Fundamental periodic trends and descriptive chemistry of the main group elements are covered. The topics include structures, bonding and reactivity; solid state structures and energetics; and selected chemistry of Group 1, 2, and 13-18. The course has an accompanying practical (laboratory) component taking place every second week.
This course begins with a review of chemical bonding in organic structures, followed by an in depth look at conformational analysis and stereochemistry. It explores the reactivity of organic molecules, starting with acid-base reactions, simple additions to carbonyl compounds, reactions of alkenes and alkynes, and substitution reactions. The course includes weekly tutorials and a four hour laboratory every other week.

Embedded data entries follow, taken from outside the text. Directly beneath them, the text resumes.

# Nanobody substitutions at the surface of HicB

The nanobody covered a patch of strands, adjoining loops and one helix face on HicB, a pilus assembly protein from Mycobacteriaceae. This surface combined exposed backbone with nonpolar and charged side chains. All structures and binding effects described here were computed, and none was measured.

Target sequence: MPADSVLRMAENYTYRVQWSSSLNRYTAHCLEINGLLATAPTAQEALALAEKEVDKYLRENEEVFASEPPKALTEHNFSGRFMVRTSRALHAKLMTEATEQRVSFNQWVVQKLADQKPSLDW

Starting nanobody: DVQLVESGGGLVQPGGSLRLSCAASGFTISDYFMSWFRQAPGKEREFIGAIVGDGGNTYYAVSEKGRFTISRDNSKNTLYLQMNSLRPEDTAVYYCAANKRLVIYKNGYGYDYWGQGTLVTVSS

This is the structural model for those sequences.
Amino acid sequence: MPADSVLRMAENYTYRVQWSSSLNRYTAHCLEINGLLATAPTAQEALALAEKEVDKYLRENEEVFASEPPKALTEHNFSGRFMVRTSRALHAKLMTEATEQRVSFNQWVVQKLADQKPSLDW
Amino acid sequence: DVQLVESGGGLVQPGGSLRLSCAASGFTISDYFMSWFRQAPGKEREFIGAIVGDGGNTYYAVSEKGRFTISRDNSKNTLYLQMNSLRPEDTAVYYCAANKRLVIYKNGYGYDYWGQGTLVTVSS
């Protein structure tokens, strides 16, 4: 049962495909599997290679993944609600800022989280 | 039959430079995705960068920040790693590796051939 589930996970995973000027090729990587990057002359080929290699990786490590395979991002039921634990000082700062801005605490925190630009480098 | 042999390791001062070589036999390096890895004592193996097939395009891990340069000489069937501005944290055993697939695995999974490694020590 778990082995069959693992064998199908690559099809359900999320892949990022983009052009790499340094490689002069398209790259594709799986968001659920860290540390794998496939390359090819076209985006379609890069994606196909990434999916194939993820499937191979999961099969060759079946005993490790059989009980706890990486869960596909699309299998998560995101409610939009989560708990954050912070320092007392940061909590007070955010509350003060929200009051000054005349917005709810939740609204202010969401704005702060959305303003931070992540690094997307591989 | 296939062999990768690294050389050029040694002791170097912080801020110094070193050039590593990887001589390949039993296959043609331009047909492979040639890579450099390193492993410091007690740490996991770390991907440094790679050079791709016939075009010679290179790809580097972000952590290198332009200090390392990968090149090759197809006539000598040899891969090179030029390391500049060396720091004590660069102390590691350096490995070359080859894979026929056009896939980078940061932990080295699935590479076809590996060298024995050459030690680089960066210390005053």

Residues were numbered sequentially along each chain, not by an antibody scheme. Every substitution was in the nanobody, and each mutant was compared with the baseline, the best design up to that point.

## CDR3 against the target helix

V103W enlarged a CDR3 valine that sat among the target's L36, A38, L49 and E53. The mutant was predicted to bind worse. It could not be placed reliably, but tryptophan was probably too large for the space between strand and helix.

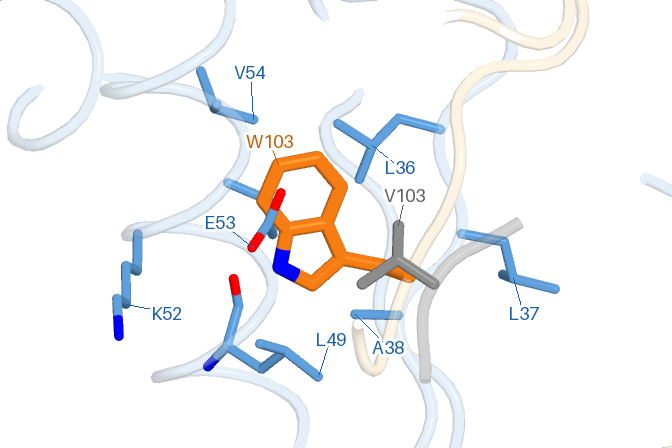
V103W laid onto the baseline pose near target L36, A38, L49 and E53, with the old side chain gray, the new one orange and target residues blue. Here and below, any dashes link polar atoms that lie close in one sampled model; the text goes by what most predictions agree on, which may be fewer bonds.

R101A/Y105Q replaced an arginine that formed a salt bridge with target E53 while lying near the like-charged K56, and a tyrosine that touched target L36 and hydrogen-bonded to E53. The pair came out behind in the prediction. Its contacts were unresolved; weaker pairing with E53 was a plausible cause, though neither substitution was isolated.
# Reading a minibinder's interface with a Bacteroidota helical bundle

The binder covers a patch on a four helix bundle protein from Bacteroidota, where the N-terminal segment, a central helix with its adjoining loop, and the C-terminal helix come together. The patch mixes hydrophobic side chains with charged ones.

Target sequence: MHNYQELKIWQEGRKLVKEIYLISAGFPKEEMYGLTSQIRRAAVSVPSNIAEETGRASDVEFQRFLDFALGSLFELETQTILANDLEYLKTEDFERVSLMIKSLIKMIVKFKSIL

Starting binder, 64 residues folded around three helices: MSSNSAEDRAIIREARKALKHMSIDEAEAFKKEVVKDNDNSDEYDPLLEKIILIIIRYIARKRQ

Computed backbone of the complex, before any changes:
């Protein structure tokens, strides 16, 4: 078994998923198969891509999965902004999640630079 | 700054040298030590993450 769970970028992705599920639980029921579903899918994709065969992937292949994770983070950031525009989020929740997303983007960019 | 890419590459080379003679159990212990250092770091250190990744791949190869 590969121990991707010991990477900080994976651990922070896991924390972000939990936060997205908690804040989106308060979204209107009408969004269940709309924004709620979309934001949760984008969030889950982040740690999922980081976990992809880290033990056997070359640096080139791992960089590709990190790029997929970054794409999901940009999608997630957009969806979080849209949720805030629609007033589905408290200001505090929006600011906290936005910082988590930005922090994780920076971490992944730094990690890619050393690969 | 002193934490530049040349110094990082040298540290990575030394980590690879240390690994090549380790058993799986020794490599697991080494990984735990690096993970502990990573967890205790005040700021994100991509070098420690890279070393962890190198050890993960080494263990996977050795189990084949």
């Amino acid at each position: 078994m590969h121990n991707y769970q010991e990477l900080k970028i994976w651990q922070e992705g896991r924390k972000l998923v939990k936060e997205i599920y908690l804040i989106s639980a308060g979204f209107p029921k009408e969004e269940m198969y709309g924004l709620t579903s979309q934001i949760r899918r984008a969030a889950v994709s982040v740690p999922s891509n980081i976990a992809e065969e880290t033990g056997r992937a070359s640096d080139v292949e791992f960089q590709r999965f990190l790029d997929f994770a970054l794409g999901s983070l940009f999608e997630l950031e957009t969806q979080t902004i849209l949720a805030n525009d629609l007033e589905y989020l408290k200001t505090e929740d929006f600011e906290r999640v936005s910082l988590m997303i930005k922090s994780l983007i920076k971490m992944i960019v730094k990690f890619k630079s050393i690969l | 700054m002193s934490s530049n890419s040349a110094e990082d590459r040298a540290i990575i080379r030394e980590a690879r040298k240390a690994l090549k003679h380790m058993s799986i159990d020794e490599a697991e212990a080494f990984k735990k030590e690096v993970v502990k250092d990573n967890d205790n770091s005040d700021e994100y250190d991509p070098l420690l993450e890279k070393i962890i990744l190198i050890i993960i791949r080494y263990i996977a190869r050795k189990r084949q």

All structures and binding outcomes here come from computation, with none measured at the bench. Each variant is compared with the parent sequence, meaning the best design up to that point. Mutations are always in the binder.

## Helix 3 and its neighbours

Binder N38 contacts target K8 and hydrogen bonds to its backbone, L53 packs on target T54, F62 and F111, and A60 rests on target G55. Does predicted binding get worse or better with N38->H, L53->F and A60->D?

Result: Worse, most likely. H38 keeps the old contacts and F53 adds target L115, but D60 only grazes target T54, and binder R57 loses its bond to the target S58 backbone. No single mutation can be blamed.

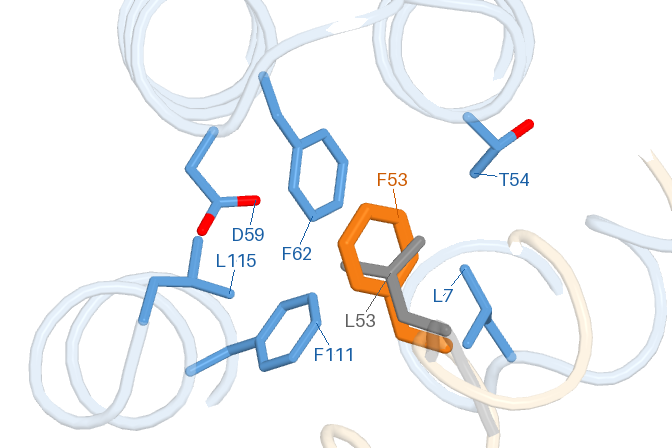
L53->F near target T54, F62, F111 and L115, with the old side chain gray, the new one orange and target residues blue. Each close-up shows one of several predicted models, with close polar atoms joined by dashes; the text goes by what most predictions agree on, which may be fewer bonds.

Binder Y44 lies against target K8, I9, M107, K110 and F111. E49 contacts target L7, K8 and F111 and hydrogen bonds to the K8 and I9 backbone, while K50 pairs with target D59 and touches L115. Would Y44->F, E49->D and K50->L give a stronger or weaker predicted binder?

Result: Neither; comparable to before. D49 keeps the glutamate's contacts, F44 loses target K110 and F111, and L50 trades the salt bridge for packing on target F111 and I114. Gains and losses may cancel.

This course builds on the topics seen in Organic Chemistry I. Major reactions include electrophilic and nucleophilic aromatic substitutions, and the chemistry of carbonyl compounds. Spectroscopic methods for structure determination are explored (NMR, MS, IR), along with the chemistry of biologically important molecules such as heterocycles and carbohydrates. This course includes a four-hour laboratory every other week, as well as weekly one-hour tutorials.
This course provides a comprehensive introduction to the field of organic chemistry. Major topics include organic acids/bases, stereochemistry, substitution/elimination mechanisms, reactions of alkenes/alkynes, radicals, aromatic compounds, carbonyl compounds, oxidation/reduction, radicals, spectroscopy, heterocycles and carbohydrates. Includes a 4 hour lab and 6 hours of lecture each week.
An investigation of aspects of chemical substances and processes as they occur in the environment, including both naturally occurring and synthetic chemicals.
This course will include an introduction to atmospheric chemistry, aqueous chemistry, some agricultural and industrial chemistry, and chemical analysis of contaminants and pollutants.
This course is designed as an introduction to the molecular structure of living systems. Topics will include the physical and chemical properties of proteins, enzymes, fatty acids, lipids, carbohydrates, metabolism and biosynthesis. Emphasis will be placed on the relationships between the chemical structure and biological function.
An introduction to the workings and application of modern analytical instrumentation. A range of modern instrumentation including NMR spectroscopy, Mass Spectrometry, Microscopy. Light Spectroscopy (visible, Ultra Violet, Infrared, Fluorescence, Phosphorescence), X-ray, Chromatography and electrochemical separations will be addressed. Principles of measurement; detection of photons, electrons and ions; instrument and experiment design and application; noise reduction techniques and signal-to-noise optimization will be covered.
A laboratory course to complement CHMC11H3, Principles of Analytical Instrumentation.
This course provides a practical introduction and experience in the use of modern analytical instrumentation with a focus on the sampling, sample preparation (extraction, clean-up, concentration, derivatization), instrumental trace analysis and data interpretation of various pharmaceutical, biological and environmental samples.
This course includes a four hour laboratory every week.